Não tinha me dado conta, em 30 anos de redações vividos sobretudo na Abril, do poder destruidor da imprensa.
Só consegui enxergar as coisas de fora. Verdade que o jornalismo de guerra é uma coisa relativamente nova.
A Veja foi pioneira, logo depois da eleição de Lula em 2002. O resto da mídia foi progressivamente aderindo à guerra.
Hoje, você não distingue, na essência, na alma, a Veja e o Jornal Nacional, para ficar num caso.
Isto posto, em minhas reflexões sobre meu ofício compreendi só agora o que se poderia chamar de “Maldição da Mídia”.
Ela destrói, mas não constrói. Um poder de destruição avassalador, mas impotência total na construção.
A maldição fica clara quando você examina o que foi feito de Dilma e o que está sendo feito com Temer.
As companhias jornalísticas acabaram com Dilma. Reduziram-na
a nada. Inventaram uma mulher que era analfabeta, incompetente,
grosseira e, sobretudo, corrupta.
Não concederam a ela sequer o desejo legítimo — e sustentado pela boa gramática — de ser chamada de presidenta.
Machado de Assis usou a palavra presidenta, mas os barões da mídia e seus sequazes acharam que sabiam mais que Machado.
O trabalho de extermínio de Dilma acabou dando nas
convocações para protestos de um público manipulado e idiotizado pela
mídia mesma.
Um clássico dos crimes editoriais foi a infame capa, às
vésperas da eleição de 2014, em que a Veja afirmava que Dilma e Lula
sabiam tudo sobre o Petrolão. A fonte era um alegado delator.
Você tem uma ideia da barbaridade daquela capa quando vê o teor das delações da Odebrecht.

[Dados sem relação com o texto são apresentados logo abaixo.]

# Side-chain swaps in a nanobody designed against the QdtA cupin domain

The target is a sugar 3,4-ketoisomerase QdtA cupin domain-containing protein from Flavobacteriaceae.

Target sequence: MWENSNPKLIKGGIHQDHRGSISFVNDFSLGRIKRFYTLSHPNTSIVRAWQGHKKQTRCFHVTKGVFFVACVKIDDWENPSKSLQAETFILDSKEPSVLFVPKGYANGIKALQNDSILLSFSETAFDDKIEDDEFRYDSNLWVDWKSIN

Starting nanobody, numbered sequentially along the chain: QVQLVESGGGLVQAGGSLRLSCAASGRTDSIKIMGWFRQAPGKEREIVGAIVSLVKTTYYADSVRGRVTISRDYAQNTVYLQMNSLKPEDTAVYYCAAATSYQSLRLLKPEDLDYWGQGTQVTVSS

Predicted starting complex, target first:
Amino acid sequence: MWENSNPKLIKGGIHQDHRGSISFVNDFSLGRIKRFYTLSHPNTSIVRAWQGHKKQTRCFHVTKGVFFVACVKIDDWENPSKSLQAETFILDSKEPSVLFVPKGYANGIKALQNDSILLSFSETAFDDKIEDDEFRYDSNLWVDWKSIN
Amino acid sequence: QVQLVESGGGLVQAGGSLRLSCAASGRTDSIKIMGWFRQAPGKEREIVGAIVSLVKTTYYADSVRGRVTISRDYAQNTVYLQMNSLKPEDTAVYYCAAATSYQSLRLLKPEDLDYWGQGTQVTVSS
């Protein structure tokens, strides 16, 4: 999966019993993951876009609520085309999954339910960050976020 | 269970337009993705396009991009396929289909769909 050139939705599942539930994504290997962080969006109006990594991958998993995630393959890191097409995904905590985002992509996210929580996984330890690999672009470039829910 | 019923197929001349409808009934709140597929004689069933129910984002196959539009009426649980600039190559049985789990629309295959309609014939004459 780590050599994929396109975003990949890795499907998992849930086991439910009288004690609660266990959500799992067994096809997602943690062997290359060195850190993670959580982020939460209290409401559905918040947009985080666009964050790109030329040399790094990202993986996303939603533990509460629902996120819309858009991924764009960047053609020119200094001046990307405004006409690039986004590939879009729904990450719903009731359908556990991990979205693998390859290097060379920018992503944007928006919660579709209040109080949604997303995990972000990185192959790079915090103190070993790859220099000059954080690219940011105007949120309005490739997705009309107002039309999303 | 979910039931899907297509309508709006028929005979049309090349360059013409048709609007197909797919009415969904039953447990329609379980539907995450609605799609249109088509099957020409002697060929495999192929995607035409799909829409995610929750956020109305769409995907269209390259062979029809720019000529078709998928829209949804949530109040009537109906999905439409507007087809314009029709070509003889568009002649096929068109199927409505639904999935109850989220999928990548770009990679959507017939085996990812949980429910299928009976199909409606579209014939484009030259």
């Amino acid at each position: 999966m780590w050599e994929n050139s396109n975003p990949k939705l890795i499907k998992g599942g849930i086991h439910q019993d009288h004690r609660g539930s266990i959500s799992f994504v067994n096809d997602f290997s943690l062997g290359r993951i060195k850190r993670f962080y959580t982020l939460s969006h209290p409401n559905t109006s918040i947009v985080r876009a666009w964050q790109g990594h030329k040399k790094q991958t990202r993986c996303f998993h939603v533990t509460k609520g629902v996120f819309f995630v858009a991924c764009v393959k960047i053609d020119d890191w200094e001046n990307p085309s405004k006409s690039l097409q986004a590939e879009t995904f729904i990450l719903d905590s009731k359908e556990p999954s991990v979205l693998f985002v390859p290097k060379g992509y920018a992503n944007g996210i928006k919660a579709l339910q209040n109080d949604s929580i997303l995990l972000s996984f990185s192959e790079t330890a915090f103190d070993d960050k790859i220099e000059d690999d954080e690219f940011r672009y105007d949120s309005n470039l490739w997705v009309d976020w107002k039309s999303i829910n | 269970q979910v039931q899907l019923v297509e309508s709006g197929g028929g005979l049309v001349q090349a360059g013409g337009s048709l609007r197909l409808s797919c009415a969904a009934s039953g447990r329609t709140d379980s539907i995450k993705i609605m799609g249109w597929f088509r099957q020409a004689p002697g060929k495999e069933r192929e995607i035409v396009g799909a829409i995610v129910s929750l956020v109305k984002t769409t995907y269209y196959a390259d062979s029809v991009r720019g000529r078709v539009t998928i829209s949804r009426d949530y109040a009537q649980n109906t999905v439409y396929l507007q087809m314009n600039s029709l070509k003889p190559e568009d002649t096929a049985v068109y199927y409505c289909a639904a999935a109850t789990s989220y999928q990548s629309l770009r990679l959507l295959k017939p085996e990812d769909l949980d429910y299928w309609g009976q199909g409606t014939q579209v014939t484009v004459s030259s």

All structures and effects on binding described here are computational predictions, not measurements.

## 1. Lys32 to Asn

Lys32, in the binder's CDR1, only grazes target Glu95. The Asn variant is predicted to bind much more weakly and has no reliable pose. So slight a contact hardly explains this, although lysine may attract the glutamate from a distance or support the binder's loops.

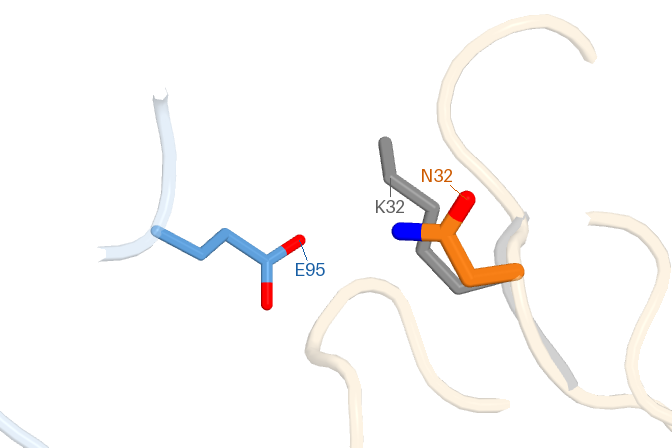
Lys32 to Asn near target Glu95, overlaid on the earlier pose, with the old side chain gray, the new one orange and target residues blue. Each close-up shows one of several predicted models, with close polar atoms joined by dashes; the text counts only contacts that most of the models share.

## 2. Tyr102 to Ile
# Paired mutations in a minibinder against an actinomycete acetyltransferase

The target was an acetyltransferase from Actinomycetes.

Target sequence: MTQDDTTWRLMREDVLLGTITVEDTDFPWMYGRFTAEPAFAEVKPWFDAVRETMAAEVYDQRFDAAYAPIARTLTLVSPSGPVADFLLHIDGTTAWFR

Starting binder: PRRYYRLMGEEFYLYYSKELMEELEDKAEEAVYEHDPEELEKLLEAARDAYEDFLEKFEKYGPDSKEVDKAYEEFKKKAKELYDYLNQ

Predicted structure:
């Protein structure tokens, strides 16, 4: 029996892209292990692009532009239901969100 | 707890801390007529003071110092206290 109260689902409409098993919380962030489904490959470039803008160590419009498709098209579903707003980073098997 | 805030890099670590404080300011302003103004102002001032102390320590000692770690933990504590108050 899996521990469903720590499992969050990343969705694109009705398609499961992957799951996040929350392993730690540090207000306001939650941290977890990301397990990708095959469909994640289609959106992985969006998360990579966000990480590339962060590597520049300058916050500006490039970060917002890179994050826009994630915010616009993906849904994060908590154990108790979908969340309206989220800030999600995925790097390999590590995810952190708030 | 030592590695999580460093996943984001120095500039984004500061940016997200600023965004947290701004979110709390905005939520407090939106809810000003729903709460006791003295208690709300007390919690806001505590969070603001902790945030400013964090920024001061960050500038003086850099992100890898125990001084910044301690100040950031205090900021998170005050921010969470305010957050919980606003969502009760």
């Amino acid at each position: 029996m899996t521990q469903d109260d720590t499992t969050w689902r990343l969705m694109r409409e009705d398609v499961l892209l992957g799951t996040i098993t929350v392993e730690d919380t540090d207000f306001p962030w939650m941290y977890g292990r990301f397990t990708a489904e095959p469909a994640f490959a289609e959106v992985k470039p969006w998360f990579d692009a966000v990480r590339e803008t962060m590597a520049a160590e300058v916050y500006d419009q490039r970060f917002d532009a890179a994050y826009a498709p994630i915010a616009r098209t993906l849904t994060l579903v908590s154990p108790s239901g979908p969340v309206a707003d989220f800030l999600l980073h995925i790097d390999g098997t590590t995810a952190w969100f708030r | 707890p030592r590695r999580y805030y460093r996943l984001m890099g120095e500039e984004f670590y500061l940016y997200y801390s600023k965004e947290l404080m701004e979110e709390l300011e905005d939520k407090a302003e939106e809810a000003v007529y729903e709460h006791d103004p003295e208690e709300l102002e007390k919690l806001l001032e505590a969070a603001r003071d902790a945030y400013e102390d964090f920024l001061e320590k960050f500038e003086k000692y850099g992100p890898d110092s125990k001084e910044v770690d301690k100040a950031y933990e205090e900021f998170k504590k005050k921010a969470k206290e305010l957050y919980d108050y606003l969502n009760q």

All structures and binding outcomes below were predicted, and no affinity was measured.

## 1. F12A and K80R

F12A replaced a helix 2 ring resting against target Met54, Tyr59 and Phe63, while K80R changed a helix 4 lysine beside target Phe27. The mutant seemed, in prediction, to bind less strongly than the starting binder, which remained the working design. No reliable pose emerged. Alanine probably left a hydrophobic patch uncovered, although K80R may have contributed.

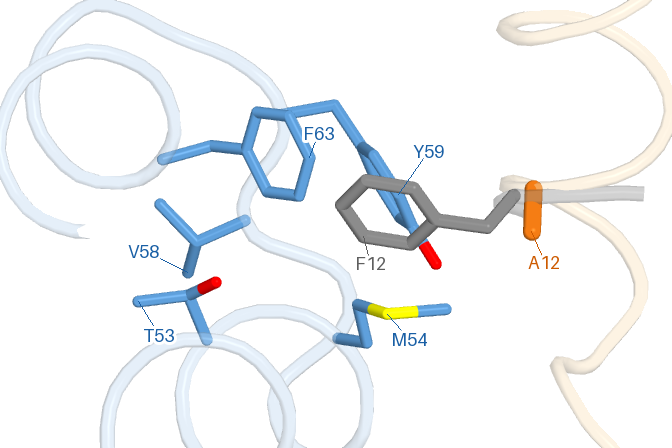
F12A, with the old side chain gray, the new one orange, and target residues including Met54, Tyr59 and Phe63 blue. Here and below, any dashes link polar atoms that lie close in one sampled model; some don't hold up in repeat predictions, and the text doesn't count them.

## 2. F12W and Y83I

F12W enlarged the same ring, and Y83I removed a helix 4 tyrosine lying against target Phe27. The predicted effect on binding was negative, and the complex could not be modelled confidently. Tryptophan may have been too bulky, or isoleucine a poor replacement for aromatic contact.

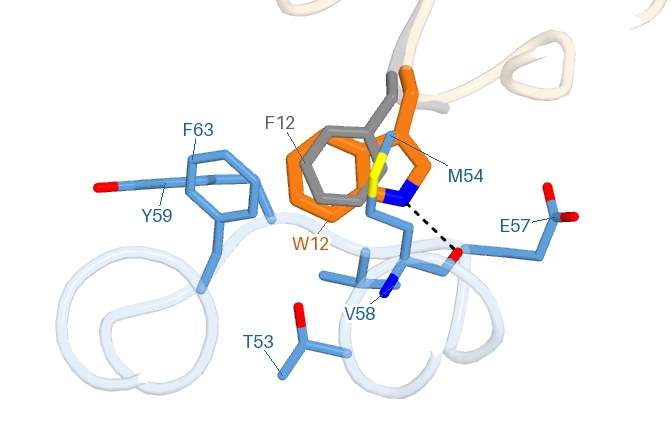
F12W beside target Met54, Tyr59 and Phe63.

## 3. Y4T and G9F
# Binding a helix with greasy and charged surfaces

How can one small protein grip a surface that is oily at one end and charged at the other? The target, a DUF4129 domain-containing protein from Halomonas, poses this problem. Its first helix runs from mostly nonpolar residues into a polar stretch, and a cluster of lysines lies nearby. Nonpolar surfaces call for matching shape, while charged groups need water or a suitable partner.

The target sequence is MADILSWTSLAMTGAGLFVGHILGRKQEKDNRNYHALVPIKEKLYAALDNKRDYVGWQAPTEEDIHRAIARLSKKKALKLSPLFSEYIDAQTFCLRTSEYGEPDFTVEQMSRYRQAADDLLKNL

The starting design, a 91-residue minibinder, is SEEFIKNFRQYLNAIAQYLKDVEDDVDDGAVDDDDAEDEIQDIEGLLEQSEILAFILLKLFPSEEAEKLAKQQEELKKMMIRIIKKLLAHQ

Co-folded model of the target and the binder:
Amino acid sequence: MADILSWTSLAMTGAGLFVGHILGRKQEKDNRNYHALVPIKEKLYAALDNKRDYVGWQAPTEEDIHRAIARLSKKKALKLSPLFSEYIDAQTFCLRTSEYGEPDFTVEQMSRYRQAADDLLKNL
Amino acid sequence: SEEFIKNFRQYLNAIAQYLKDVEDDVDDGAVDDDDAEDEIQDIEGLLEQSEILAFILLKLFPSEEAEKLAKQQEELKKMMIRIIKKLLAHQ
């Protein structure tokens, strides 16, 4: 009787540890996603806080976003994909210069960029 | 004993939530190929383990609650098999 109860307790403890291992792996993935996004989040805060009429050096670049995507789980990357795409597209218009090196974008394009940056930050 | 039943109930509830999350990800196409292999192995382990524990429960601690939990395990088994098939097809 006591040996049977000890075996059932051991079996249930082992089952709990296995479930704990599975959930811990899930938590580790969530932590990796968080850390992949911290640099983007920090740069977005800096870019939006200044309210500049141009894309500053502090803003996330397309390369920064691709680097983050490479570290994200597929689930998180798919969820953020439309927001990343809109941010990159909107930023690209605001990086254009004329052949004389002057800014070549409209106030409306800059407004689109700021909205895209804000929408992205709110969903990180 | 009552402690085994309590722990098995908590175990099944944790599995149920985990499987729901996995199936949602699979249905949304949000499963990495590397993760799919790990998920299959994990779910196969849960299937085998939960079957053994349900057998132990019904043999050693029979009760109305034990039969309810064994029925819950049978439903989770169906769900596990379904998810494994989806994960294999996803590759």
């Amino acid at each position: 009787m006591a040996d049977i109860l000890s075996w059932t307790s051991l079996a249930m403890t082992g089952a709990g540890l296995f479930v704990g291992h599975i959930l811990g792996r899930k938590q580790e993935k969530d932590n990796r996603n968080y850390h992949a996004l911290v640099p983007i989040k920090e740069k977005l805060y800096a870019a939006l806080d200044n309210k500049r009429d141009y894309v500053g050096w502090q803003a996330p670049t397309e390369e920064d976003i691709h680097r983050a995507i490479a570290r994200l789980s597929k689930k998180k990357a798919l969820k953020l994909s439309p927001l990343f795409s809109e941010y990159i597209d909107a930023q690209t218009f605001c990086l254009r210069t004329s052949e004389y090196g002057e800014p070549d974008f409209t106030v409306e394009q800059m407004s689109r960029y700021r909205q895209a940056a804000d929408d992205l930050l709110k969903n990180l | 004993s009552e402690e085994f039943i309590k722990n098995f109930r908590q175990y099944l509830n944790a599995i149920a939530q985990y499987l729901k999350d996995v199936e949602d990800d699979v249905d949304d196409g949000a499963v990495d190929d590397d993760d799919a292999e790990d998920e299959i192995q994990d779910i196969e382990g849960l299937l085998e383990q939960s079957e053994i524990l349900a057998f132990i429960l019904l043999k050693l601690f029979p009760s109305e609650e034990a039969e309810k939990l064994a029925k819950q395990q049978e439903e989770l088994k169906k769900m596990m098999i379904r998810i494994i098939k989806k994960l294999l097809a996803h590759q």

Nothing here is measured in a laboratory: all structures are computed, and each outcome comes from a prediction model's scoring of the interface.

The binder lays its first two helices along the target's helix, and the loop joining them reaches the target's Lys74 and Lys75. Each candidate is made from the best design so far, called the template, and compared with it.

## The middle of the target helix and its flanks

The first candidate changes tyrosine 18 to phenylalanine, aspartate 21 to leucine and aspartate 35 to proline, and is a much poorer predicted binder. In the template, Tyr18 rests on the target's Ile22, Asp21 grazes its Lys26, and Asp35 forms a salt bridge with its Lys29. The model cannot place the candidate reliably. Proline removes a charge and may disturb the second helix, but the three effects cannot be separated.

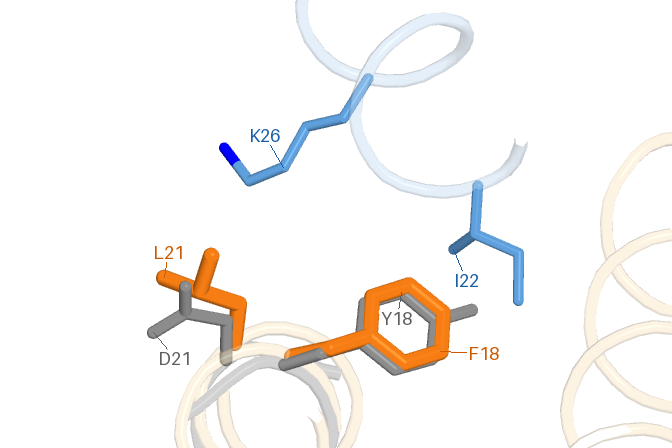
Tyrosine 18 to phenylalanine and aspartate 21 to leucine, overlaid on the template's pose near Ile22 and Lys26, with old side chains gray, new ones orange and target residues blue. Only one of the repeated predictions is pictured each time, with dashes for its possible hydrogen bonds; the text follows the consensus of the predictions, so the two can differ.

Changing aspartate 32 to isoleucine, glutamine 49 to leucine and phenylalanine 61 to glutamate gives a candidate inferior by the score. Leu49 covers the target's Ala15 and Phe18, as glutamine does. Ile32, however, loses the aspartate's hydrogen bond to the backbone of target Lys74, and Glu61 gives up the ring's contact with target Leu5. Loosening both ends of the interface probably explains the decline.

Dilma acabaria virando terra arrasada. O jornalismo de
guerra triunfou na obra de devastação de Dilma — e da democracia, e de
54 milhões de votos.
Agora considere Temer. A mesma mídia que liquidou Dilma tentou fazer dele um estadista.
Seu português era impecável, ao contrário da mulher de dois
neurônios. Suas mesóclises, prova de cultivo e erudição. Foi tratado
também como um mestre da articulação política.
Um dos colunistas do Globo, Ricardo Noblat, chegou a elogiar a beleza de Temer.
O ápice da tentativa de construção se deu num Roda Viva
histórico em que os entrevistadores o trataram como um semideus. No
final do programa, um deles — o produtor — postou um vídeo no qual
agarrava Temer pelos braços para mostrar ao público que ele era de
“carne e osso”.
A realidade logo se incumbiria de desfazer a miragem na qual a mídia queria que os brasileiros acreditassem.
O Temer real era e é este que está aí: covarde até para
enfrentar a possibilidade de vaias, inepto para liderar o país num
momento de extrema turbulência, carisma zero — isso tudo e mais de 40
citações numa única delação.
A imprensa fracassou miseravelmente na criação do Super Temer, tanto quando tivera êxito na destruição de Dilma.
Nem ponte ele é, mas uma pinguela, para usar a expressão de
um dos cardeais do golpe, FHC. (Pinguela é ponte precária, de limitada
confiabilidade.)
Esta a “Maldição da Mídia”: pode muito, pode tudo para
destruir. Mas nada, rigorosamente nada, para criar. Traz sempre a
sombra, o caos, jamais a luz, jamais o sol.